Joyashree Roy is an Indian economist with specialization in the fields of Environmental economics, energy economics and Climate change mitigation.

She is a Professor of Economics in the Department of Economics, Jadavpur University, Kolkata, India. She is also the Inaugural Bangabandhu Chair Professor at the Asian Institute of Technology (AIT), Thailand. She joined AIT in the year 2018 under the Bangabandhu Chair on 'Sustainable Energy' at the Department of Energy, Environment, and Climate Change, School of Environment, Resources and Climate Change. The Bangabandhu Chair was officially inaugurated on March 15, 2018 following the signing of a letter of intent between the Asian Institute of Technology and the Ministry of Foreign Affairs of the Government of Bangladesh.

== Early life and education ==
She was born on 1 October 1957 in Shillong, in the state of Meghalaya (erstwhile in Assam), India.

Roy earned a doctorate degree from Jadavpur University and Master of Arts in Economics, from North Eastern Hill University (NEHU), Shillong, India. She is the National fellow of the Indian Council of Social Sciences Research (ICSSR), and Ford Foundation postdoctoral fellow at the Lawrence Berkeley National Laboratory.

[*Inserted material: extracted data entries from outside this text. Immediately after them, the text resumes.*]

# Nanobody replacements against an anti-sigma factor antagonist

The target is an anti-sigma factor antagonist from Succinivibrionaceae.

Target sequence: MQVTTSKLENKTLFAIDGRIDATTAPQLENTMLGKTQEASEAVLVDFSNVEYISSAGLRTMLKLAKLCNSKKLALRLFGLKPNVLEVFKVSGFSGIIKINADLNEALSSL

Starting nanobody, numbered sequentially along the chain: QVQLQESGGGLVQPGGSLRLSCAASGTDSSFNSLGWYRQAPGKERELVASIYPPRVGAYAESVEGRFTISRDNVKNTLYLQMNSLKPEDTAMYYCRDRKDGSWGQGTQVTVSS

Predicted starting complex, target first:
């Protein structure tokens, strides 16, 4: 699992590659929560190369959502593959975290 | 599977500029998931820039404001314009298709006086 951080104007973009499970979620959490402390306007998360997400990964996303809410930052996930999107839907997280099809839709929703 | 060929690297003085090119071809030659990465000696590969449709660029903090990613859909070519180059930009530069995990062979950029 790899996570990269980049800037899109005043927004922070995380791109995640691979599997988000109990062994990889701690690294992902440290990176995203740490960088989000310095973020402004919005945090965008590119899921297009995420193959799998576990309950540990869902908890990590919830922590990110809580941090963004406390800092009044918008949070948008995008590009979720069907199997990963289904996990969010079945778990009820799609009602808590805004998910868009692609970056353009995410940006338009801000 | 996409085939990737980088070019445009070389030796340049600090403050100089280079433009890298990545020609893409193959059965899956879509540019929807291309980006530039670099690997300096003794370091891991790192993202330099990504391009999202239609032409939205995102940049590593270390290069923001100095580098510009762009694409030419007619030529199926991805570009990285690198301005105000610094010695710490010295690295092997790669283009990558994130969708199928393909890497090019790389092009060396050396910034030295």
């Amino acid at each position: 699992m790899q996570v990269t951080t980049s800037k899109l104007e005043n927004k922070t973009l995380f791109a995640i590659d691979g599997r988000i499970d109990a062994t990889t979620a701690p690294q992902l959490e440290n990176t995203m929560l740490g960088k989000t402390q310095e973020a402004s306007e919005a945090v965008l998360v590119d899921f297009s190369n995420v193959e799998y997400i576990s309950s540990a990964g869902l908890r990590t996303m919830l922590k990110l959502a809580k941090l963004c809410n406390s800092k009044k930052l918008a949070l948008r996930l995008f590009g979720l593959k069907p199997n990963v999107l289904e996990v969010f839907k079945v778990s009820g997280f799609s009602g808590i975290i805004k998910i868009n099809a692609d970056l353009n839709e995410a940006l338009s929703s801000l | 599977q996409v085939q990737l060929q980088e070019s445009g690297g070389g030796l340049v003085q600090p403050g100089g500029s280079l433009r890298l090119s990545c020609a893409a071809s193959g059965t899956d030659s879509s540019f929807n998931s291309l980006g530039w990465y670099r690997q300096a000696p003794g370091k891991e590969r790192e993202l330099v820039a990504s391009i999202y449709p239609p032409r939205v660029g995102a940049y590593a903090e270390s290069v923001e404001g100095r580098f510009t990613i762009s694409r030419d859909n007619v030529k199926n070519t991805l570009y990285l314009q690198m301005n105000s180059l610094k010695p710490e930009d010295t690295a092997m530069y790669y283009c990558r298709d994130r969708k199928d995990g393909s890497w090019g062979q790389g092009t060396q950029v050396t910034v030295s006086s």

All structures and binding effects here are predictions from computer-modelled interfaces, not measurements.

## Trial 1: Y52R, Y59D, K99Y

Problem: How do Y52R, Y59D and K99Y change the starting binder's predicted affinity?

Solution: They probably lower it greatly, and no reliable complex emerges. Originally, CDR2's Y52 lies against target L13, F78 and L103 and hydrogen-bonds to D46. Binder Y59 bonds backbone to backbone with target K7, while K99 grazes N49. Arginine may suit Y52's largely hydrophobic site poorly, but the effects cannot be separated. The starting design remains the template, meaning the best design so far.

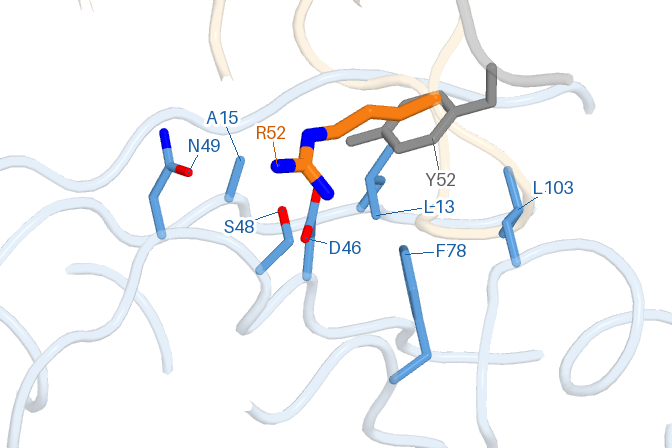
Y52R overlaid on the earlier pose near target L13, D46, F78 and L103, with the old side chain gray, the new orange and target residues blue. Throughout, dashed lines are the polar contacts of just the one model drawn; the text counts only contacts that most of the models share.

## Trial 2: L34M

Her research interests are in the vast areas of Sustainable Development such as Energy demand modeling, Economics of Pollution and Climate Change, Economy-wide modeling exercises for deriving policy implications, Water pricing & Modeling water quality demand, Accounting Natural resource, Valuing environmental services, Developmental and environmental issues in informal sectors, Evaluation of coastal ecosystem service, and Economy and Energy Policy of Bangladesh.

== Career ==
Joyashree Roy is the Founding advisor of the Global Change Programme at Jadavpur University, which focuses on climate change research and beyond. She has also initiated the Ryoichi Sasakawa Young Leaders Fellowship Fund (SYLFF) Project. She is one of the authors of the IPCC Fourth Assessment Report (2007), a panel which won the Nobel Peace Prize. She is also one of the authors of the IPCC Special Report on Global Warming of 1.5 °C (2018). She is continuing as Coordinating Lead Author in the Sixth assessment cycle of [WGIII] of IPCC and has been a chapter author of Global Energy Assessment.

She has been awarded the 2021 Paradigm Award by the Breakthrough Institute, California, a global think tank based in California, USA. She was also in the winning team of Prince Sultan Bin Aziz award for water in 2012.

== Film ==
Roy is featured in the documentary Juice: How Electricity Explains the World.